Respecto a los comentarios de Cristina en su 38° cadena... sería que los jueces no pueden estar en contra de la decisión de la hinchada más aguerrida (y que además le da más puntos para el campeonato)

Anónimo dijo...

Roberto:

El fallo de la cámara es vergonzoso desde todo punto de vista. Comenzando por la parcialidad manifiesta de los jueces (parientes y/o allegados del demandante y del patrocinante), la endeblez del fallo y la prescindencia del fuero apropiado.
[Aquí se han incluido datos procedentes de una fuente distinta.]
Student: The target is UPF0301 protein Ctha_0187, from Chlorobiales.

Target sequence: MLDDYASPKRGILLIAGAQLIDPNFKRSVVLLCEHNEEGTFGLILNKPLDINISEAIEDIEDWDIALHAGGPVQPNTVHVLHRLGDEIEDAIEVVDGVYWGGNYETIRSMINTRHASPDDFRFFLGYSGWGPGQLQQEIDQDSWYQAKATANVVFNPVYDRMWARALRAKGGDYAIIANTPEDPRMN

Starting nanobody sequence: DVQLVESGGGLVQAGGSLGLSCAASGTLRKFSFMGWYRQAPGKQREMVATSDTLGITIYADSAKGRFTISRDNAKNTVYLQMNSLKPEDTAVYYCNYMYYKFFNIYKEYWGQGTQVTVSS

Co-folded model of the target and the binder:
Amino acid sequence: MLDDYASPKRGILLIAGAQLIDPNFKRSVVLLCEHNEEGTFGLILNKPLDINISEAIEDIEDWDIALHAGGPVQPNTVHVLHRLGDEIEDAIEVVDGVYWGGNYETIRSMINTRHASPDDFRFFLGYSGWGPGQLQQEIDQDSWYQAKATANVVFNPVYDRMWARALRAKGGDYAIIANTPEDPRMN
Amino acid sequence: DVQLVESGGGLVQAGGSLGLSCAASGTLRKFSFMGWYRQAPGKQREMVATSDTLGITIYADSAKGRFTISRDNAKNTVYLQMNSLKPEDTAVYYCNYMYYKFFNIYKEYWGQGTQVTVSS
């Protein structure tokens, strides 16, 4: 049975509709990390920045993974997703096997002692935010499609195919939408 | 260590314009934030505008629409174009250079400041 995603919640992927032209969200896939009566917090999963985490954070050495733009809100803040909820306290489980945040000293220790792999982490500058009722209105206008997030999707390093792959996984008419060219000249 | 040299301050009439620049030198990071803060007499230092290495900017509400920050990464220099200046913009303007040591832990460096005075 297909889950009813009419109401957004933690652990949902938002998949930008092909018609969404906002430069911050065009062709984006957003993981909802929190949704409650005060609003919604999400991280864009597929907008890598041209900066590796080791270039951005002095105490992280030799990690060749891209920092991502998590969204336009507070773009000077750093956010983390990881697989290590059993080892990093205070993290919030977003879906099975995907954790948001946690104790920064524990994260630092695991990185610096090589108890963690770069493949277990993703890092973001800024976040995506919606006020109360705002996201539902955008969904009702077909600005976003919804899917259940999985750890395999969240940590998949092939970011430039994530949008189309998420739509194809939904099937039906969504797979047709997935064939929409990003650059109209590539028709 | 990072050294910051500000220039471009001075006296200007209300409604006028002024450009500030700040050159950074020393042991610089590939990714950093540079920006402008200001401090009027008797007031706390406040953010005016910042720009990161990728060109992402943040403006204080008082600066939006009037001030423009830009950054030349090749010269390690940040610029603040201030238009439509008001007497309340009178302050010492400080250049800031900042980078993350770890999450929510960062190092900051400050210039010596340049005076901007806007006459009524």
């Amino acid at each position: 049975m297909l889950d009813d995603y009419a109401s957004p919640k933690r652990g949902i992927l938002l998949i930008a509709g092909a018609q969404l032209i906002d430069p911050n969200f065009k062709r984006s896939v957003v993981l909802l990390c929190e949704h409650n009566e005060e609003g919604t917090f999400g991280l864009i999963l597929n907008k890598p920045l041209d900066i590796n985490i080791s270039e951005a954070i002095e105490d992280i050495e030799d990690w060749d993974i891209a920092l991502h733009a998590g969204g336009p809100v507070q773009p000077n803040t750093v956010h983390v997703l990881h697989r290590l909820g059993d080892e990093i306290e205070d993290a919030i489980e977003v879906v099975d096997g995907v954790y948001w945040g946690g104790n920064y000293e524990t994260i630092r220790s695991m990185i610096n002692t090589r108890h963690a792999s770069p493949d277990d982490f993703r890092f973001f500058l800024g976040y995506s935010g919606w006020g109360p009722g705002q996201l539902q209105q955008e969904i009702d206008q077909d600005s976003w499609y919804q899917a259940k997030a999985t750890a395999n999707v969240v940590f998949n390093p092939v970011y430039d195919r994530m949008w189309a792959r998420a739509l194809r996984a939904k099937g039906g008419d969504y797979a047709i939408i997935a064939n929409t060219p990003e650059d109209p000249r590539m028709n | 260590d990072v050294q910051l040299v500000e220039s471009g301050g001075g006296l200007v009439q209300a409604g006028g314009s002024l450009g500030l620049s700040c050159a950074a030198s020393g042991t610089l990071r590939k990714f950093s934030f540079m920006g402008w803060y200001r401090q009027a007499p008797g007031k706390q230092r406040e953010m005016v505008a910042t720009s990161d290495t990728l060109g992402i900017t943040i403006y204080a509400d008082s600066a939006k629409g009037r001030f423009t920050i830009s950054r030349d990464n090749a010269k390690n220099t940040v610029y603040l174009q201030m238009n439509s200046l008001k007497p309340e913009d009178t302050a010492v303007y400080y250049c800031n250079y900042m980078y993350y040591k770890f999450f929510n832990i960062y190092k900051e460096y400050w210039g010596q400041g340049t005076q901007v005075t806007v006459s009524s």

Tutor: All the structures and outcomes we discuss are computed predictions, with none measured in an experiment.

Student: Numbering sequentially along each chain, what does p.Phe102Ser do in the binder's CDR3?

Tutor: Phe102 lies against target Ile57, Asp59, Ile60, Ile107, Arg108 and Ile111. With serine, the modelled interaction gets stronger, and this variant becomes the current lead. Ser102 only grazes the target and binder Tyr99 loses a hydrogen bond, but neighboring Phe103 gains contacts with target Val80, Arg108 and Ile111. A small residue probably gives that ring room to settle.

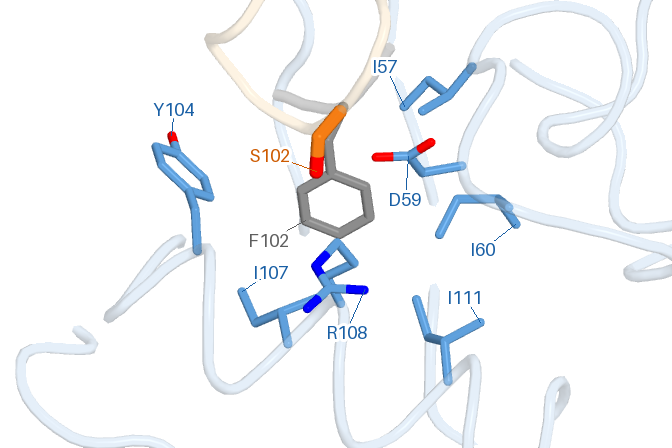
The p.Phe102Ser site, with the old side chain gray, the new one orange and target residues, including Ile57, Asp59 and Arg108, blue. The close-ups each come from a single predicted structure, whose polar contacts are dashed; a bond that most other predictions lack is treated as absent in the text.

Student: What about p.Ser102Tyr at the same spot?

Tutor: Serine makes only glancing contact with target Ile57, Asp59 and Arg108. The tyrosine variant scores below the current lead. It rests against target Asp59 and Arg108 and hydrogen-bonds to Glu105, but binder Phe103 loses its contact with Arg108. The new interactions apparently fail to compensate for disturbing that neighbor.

No hay forma de sostenerlo, a menos que el propósito sea substituir la voluntad popular por la de estos dos jueces (una de ellas con oscuros antecedentes en al epoca de la dictadura). Lo curioso es que los que dicen rasgarse las vestiduras en defensa de la "institucionalidad" no adviertan el inmenso peligro de avalar a quienes conculcan la soberana voluntad que se expresa en las urnas. Acaso no les importe, o les parezca un mal menor con tal de descalificar al kirchnerismo. Ese es un camino sin posibilidad de regreso. Lo dicho: vergonzo, sin atenuantes ni medias tintas. Es un hecho que los demócratas, mas allá de su pertinencia política, debemos condenar con unanimidad y de modo claro.
Saludos cordiales,

Guillermo

rg dijo...

vos conoces a los jueces del caso? yo si (conozco bien a uno de los integrantes). lo que decis es simplemente falso: ninguna parcialidad manifiesta, en absoluto. se puede sostener, y somos varios los que lo hacemos. de mi parte, lo critico por lo poco, no por lo mucho: debió ir mas lejos.
quien te dijo que el fallo es endeble? wainfeld? es una mentira lo que decis: de que modo la voluntad polular seria reemplazada por la de dos jueces? ese es el titulo de pagina, lo que dice la presidenta. decime donde lo dice el fallo. el fallo no lo dice, ni lo sugiere, ni avala de ningun modo semejante estupidez: pide que se vote de nuevo. no que gobiernen ellos, o que las elecciones no vales hasta que no les gusten a ellos. lee el fallo en lugar de hablar al cuete.
lo de "conculcar la soberana voluntad popular en las urnas" supongo que es un chiste. o sea, el que hace fraude no conculca la voluntad popular, sino el que lo denuncia o confronta. realmente estos diez años le han pasado por encima de la cabeza a muchos. una pena.

Anónimo dijo...

La pregunta es ¿hubo fraude? ¿cuál fué el fraude? ¿en qué consistió?.